One of the many new apartment buildings under construction in Palermo.
No Change
Complaint: Argentina runs on a primarily cash-based economy; only rarely may you pay with a debit or credit cards (though that is rapidly changing). The largest Argentine bill is 100 pesos; right now, that’s equivalent to about 10 U. S. dollars. Not a lot of money. Yet, there have been countless incidents when a taxi driver or store did not have change for 100 pesos and looked at me as though it was my fault.
Once, a taxi driver took me by a convenient store to buy a bottle of water so that I could get change to pay him. Another time, a shop wouldn’t sell me something because the cashier didn’t have change. Even at the supermarket, I once had to wait for what felt like twenty minutes for about 3 dollars worth of change.
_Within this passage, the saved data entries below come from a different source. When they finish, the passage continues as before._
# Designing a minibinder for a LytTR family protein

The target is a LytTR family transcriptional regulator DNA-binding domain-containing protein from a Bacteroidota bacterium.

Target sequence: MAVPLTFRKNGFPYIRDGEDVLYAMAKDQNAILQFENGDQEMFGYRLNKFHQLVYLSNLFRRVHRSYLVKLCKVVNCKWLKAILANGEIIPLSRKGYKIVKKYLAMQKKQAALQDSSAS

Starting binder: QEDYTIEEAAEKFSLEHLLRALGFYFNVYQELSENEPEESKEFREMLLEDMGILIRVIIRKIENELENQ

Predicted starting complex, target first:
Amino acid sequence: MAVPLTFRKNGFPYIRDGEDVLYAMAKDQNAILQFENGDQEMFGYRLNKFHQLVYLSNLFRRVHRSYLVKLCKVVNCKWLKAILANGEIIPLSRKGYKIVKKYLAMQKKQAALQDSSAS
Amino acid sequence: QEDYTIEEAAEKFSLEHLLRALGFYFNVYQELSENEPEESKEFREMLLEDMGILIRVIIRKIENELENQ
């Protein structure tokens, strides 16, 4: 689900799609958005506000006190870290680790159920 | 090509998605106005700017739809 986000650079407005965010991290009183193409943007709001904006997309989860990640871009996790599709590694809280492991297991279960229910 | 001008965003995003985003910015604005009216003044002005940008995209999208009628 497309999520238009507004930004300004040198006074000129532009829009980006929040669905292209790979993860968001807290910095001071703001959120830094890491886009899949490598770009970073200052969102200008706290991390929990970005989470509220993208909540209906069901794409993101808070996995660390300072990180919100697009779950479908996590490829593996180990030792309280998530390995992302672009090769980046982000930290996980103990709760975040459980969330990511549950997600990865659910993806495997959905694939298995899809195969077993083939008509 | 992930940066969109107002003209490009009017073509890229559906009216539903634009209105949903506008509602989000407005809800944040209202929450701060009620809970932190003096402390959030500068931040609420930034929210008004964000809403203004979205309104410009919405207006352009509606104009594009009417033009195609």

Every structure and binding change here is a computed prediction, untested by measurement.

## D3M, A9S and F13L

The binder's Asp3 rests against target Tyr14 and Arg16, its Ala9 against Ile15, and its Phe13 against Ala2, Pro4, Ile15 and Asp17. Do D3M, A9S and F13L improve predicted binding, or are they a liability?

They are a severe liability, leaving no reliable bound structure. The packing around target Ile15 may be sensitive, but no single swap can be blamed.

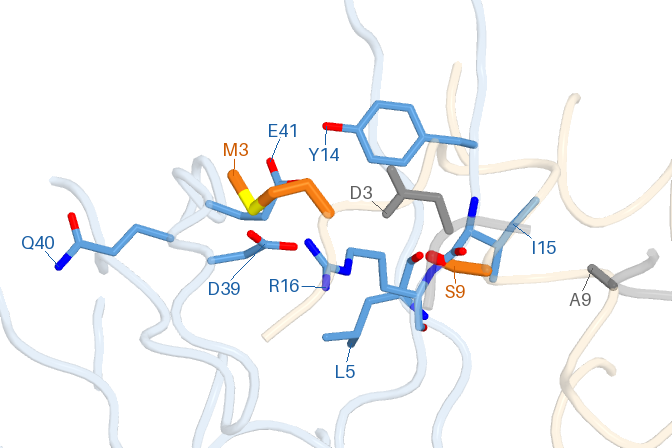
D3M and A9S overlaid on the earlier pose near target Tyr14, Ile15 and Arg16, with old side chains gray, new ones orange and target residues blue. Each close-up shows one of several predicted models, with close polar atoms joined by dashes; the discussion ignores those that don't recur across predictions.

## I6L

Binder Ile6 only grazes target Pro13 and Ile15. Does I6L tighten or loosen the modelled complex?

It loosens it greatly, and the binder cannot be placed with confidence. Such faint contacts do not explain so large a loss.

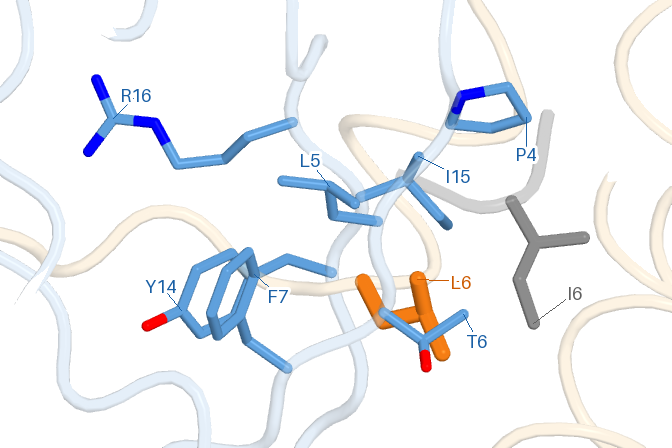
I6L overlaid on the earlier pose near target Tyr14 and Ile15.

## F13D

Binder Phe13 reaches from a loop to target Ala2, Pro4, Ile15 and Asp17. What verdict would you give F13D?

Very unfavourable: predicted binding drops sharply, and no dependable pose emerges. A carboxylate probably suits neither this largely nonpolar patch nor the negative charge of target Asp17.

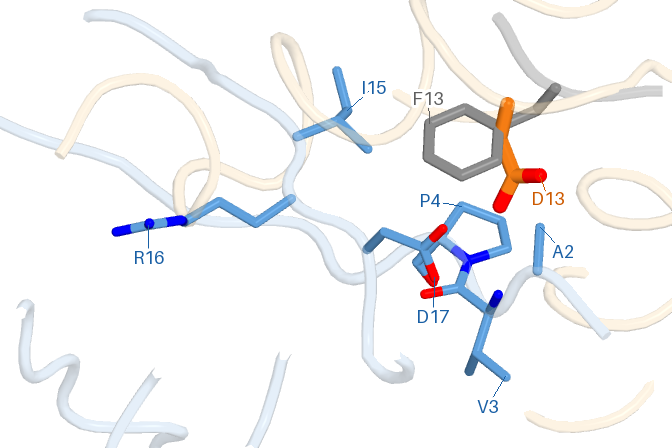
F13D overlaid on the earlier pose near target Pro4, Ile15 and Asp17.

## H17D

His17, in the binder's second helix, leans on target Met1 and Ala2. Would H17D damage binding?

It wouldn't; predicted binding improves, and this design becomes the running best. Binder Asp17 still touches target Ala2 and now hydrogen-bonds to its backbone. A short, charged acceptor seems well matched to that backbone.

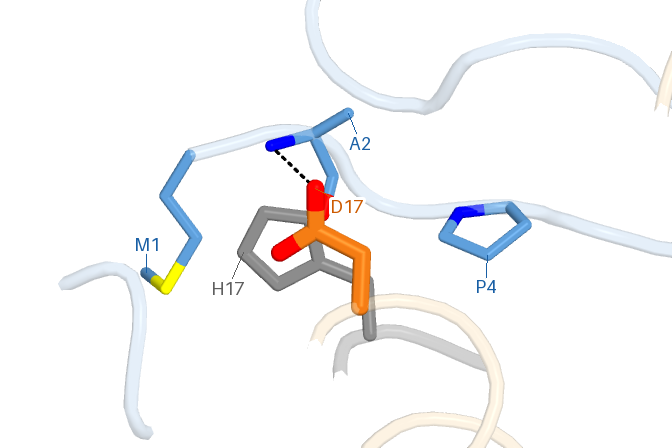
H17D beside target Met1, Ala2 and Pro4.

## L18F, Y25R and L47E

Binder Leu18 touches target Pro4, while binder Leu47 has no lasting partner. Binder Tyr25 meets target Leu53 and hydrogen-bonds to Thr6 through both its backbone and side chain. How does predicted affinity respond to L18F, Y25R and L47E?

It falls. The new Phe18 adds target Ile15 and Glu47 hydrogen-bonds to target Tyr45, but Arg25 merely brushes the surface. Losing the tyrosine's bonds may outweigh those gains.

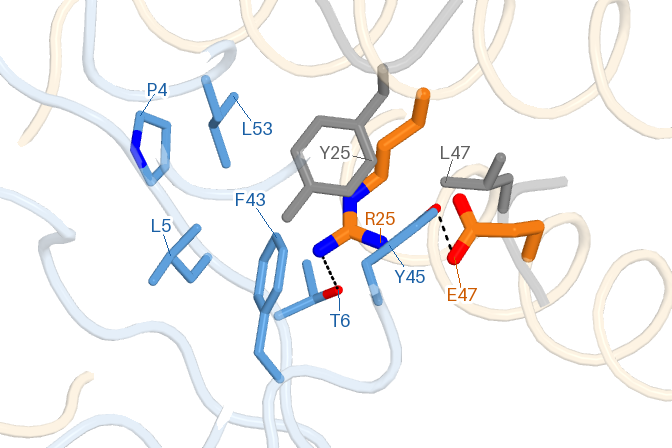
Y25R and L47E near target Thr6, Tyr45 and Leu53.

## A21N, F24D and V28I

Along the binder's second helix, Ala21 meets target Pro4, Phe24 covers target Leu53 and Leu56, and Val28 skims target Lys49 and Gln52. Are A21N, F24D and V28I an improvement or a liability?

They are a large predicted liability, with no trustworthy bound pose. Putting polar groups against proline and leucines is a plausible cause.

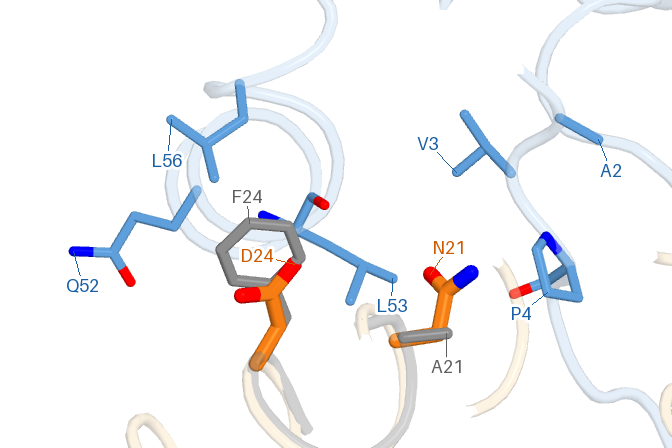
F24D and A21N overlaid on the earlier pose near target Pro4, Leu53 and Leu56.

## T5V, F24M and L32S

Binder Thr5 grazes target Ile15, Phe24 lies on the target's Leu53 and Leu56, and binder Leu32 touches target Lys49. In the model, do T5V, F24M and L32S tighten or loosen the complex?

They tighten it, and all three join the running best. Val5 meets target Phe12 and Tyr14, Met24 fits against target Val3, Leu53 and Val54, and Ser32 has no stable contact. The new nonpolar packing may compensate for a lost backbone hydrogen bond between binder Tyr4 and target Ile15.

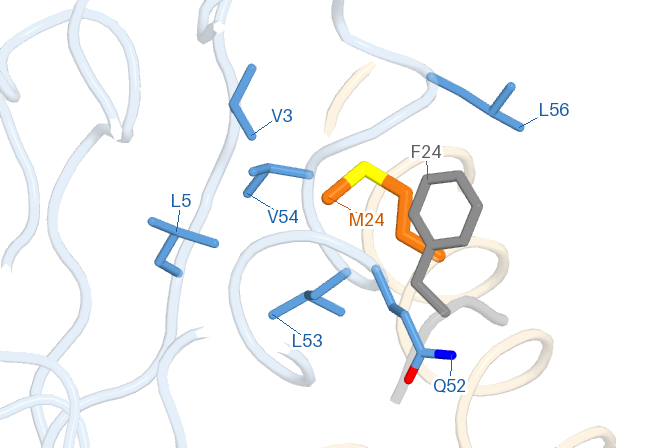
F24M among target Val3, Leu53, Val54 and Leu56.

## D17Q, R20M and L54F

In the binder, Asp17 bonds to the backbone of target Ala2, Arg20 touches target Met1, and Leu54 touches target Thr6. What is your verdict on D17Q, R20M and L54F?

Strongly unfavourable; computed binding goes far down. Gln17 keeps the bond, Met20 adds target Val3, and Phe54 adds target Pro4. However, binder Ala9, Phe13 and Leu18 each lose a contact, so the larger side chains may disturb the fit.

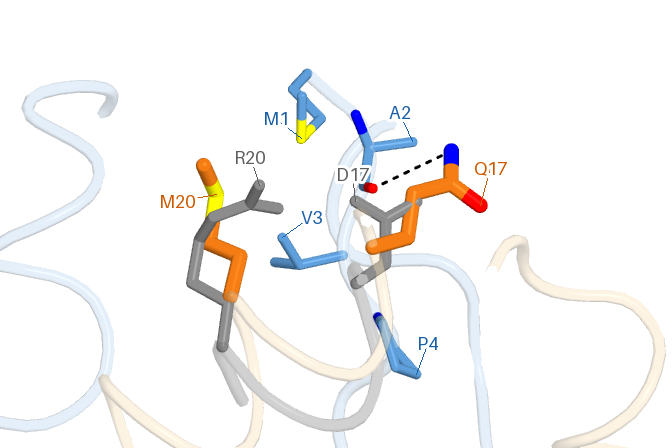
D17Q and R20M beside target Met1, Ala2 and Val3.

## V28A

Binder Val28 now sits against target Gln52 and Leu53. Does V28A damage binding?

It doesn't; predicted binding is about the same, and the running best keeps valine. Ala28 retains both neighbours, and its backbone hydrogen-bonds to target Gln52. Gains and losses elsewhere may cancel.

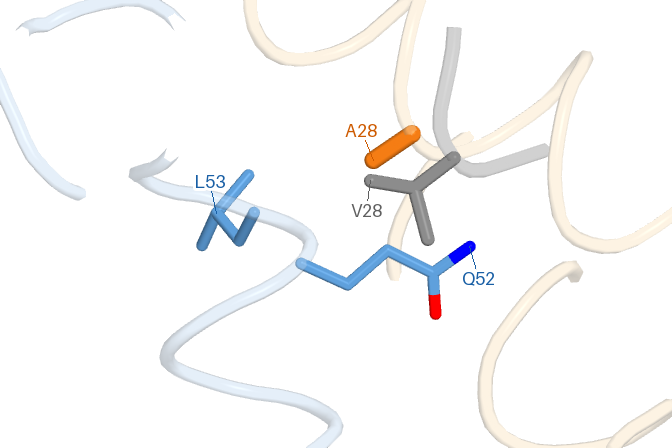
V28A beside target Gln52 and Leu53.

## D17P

How to Deal: The solution is pretty simple: collect change and guard it with your life. Always try to pay with a 100 peso bill, only giving up your change if they won’t give up theirs (it’s almost a game of who’s better at bluffing). Your wallet should be fat with 2s, 5s, 10s, 20s, and 50s, keeping you out of trouble should someone really not have change.
Lessons Learned
Well, now that you’ve read all my complaints, you’re probably thinking that I’m a super critical person. I suppose that some days I am. However, coming to Argentina has really exposed me other ways of living, and I wouldn’t want to undo or take back any of my experiences. I hope that in figuring out ways to handle these difficult situations, I am also learning from them. I also hope that others who read this will understand my intent: Argentina is a great country to live in or to visit, especially if you know how to deal with its challenges.